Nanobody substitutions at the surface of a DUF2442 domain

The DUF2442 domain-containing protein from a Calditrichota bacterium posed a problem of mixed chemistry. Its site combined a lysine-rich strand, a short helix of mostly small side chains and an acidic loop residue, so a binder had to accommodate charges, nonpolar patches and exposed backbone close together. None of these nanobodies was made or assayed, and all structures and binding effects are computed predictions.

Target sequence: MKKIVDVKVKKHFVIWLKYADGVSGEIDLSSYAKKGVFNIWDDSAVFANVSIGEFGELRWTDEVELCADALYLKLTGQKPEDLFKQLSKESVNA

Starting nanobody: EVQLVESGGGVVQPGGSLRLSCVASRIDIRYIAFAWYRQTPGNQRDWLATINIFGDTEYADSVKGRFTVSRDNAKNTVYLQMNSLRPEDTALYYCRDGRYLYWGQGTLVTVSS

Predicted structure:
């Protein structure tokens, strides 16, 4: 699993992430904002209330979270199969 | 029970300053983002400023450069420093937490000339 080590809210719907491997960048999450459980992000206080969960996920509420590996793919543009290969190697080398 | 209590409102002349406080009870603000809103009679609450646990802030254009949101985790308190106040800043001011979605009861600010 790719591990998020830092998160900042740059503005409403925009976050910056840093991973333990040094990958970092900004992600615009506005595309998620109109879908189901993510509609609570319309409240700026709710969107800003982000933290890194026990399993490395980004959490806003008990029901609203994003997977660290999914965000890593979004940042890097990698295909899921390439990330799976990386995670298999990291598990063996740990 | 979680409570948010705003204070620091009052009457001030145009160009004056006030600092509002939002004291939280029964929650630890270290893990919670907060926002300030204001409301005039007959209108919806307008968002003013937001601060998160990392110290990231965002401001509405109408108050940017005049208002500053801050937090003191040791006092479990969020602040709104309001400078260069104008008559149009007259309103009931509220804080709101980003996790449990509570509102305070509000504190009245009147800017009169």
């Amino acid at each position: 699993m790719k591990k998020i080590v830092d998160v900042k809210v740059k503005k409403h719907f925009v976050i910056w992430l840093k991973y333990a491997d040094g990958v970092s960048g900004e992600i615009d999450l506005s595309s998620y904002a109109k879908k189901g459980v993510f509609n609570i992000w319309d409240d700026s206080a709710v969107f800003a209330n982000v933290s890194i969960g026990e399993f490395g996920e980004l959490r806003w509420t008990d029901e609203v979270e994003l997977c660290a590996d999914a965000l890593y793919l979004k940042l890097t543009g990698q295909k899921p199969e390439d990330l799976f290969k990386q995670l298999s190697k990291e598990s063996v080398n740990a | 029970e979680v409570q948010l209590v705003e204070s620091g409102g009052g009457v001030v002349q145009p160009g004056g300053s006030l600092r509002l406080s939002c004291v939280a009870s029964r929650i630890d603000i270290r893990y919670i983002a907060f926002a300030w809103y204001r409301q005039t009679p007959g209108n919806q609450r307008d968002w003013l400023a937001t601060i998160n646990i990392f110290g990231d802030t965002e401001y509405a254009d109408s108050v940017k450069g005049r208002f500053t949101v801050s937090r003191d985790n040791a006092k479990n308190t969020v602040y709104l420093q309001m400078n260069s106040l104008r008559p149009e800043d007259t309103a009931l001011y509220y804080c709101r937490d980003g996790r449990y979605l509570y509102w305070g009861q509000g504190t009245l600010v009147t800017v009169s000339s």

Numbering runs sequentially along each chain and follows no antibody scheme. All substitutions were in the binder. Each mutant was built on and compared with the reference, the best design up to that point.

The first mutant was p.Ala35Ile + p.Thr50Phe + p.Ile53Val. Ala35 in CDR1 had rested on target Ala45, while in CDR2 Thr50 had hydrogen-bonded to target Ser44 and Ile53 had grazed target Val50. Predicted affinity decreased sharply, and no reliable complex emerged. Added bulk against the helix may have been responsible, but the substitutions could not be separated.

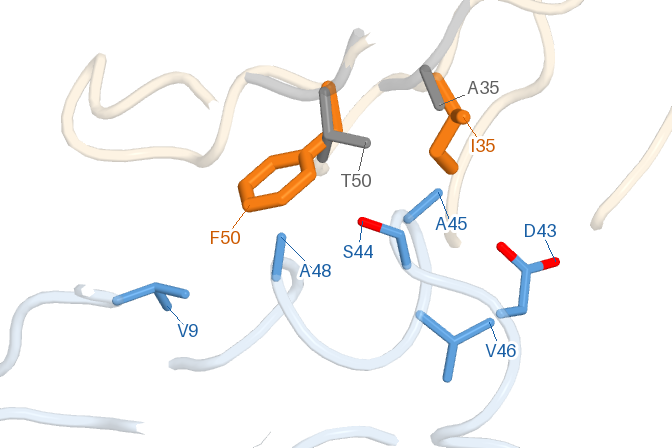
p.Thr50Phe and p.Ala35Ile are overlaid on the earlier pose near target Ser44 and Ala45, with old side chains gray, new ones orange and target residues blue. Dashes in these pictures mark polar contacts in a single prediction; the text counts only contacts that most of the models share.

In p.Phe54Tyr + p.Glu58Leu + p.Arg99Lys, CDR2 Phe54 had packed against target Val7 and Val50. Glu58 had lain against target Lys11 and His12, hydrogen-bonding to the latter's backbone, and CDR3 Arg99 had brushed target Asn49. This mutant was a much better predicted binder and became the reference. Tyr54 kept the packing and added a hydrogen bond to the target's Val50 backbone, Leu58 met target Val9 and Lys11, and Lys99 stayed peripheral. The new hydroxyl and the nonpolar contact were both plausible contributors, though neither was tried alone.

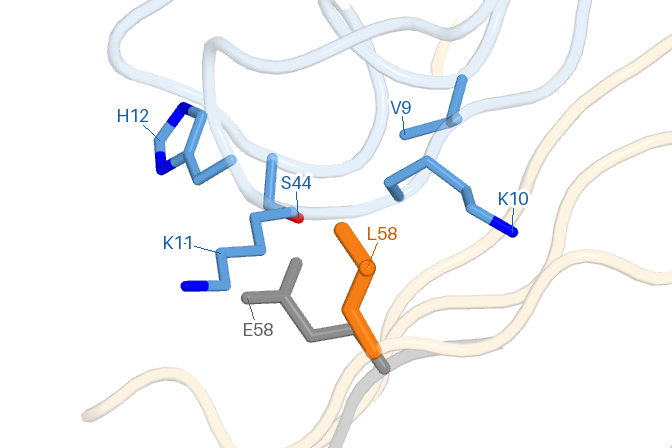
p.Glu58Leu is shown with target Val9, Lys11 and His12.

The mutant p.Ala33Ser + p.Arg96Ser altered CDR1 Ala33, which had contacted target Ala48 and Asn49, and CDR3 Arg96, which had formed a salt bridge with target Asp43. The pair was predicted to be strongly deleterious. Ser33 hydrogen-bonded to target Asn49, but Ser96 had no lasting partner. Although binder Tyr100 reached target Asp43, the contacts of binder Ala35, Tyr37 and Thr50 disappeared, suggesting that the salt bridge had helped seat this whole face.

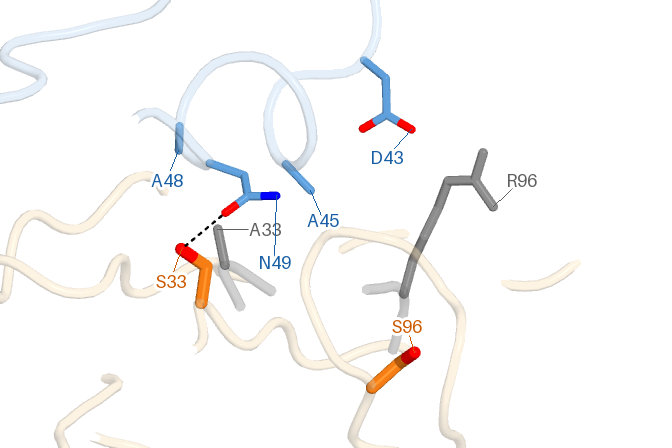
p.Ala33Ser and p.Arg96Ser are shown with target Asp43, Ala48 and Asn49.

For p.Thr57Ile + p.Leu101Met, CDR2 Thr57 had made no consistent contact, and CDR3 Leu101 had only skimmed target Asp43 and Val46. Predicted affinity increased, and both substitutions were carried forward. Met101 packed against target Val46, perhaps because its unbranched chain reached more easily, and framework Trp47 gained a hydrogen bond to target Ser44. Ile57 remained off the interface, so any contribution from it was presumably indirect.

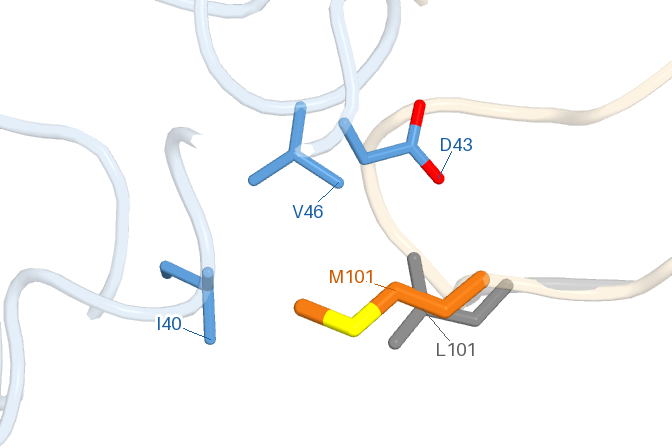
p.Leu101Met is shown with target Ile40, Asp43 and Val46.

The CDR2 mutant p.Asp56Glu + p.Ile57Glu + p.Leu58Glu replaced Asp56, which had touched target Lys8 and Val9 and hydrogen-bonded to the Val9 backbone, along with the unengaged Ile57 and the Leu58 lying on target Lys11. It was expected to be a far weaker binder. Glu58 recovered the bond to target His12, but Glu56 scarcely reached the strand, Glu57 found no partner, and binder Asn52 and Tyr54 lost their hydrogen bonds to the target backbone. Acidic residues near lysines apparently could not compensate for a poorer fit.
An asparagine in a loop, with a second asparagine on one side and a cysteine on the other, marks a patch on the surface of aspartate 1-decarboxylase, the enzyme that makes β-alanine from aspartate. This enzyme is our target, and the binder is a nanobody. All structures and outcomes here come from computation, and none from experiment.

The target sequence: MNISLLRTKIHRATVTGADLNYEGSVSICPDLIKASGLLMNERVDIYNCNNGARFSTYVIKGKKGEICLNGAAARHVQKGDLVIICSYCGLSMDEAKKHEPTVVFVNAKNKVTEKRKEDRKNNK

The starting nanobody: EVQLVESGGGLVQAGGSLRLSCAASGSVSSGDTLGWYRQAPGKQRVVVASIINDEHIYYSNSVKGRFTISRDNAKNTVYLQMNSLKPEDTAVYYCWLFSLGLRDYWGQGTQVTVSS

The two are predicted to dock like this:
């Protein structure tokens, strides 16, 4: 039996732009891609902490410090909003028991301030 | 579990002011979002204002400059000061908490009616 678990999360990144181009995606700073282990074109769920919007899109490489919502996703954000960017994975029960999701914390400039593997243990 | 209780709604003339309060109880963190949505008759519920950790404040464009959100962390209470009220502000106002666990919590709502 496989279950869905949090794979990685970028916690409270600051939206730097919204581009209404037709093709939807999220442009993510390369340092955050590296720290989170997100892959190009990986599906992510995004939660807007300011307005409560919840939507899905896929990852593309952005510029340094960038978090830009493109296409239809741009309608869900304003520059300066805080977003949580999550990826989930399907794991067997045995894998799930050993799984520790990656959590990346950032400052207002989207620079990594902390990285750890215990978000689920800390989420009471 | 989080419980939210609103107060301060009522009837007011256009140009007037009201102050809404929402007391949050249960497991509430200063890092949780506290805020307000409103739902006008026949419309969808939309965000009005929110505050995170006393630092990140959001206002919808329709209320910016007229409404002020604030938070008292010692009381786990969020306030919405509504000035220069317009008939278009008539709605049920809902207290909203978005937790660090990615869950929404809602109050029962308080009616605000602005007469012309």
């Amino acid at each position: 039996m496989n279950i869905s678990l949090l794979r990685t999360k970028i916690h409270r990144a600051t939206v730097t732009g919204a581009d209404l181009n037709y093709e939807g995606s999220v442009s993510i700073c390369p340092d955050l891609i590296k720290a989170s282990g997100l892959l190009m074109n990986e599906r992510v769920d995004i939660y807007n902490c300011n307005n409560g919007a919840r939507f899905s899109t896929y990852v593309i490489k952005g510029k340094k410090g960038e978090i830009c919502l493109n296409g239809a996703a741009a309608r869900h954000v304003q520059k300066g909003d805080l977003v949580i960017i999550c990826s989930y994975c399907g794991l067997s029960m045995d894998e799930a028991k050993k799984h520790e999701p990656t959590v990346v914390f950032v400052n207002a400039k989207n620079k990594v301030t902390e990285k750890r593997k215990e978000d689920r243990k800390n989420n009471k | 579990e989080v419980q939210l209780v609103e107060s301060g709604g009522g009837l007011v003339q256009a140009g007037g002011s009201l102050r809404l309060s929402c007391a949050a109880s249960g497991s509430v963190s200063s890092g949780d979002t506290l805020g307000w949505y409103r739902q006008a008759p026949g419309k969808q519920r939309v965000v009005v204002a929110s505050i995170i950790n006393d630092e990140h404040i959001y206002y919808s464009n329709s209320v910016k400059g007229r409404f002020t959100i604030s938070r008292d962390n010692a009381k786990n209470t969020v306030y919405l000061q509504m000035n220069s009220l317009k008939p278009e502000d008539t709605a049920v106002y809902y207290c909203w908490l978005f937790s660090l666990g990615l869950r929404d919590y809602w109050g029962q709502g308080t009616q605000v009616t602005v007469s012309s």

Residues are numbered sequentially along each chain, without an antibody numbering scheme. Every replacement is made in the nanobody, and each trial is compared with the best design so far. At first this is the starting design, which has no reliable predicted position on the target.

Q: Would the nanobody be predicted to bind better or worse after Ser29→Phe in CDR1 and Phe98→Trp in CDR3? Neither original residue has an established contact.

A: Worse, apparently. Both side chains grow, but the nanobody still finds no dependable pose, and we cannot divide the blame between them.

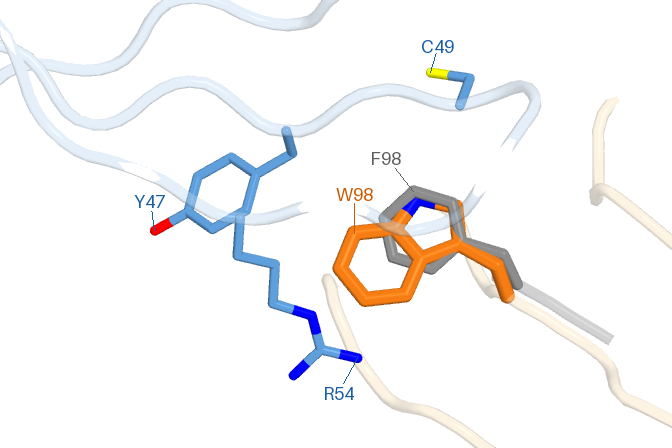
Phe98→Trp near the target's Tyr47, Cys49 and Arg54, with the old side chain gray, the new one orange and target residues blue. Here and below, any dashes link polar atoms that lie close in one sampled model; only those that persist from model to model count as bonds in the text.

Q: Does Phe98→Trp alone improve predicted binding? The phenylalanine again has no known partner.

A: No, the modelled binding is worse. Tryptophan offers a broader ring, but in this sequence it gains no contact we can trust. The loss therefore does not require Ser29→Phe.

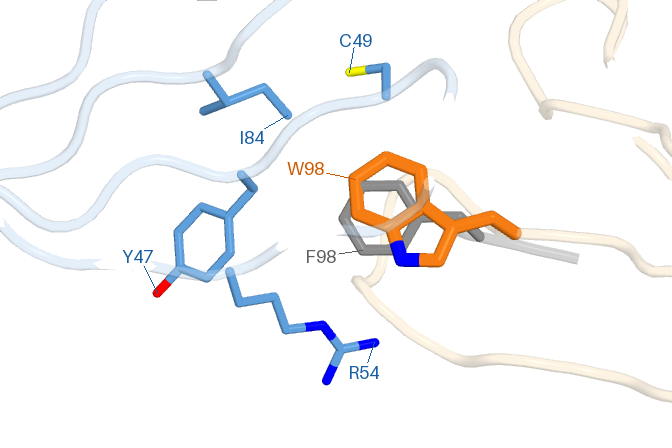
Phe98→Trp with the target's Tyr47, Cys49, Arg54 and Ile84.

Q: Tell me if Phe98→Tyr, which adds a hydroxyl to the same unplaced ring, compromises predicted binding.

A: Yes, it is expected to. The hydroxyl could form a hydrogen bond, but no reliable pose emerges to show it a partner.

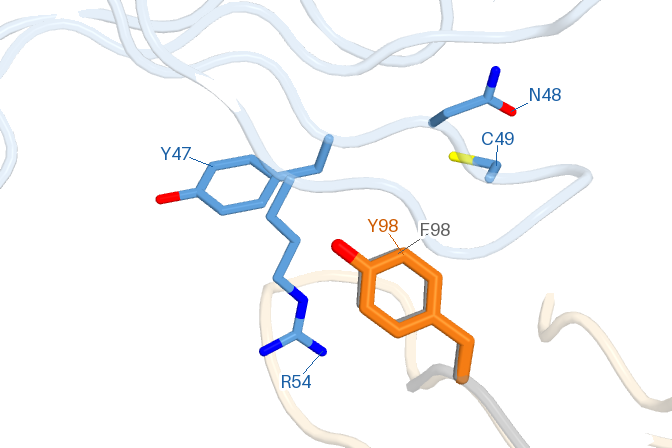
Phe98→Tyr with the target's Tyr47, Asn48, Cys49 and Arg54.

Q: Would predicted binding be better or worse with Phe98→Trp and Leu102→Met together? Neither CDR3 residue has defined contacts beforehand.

TRY IT => Using the material above, reproduce only the lines that run from the line with "Residues are numbered" up to and including the line with "Q: Does Phe98→Trp", exactly, with the pictures dropped.

ANSWER AREA =>
Residues are numbered sequentially along each chain, without an antibody numbering scheme. Every replacement is made in the nanobody, and each trial is compared with the best design so far. At first this is the starting design, which has no reliable predicted position on the target.

Q: Would the nanobody be predicted to bind better or worse after Ser29→Phe in CDR1 and Phe98→Trp in CDR3? Neither original residue has an established contact.

A: Worse, apparently. Both side chains grow, but the nanobody still finds no dependable pose, and we cannot divide the blame between them.

Phe98→Trp near the target's Tyr47, Cys49 and Arg54, with the old side chain gray, the new one orange and target residues blue. Here and below, any dashes link polar atoms that lie close in one sampled model; only those that persist from model to model count as bonds in the text.

Q: Does Phe98→Trp alone improve predicted binding? The phenylalanine again has no known partner.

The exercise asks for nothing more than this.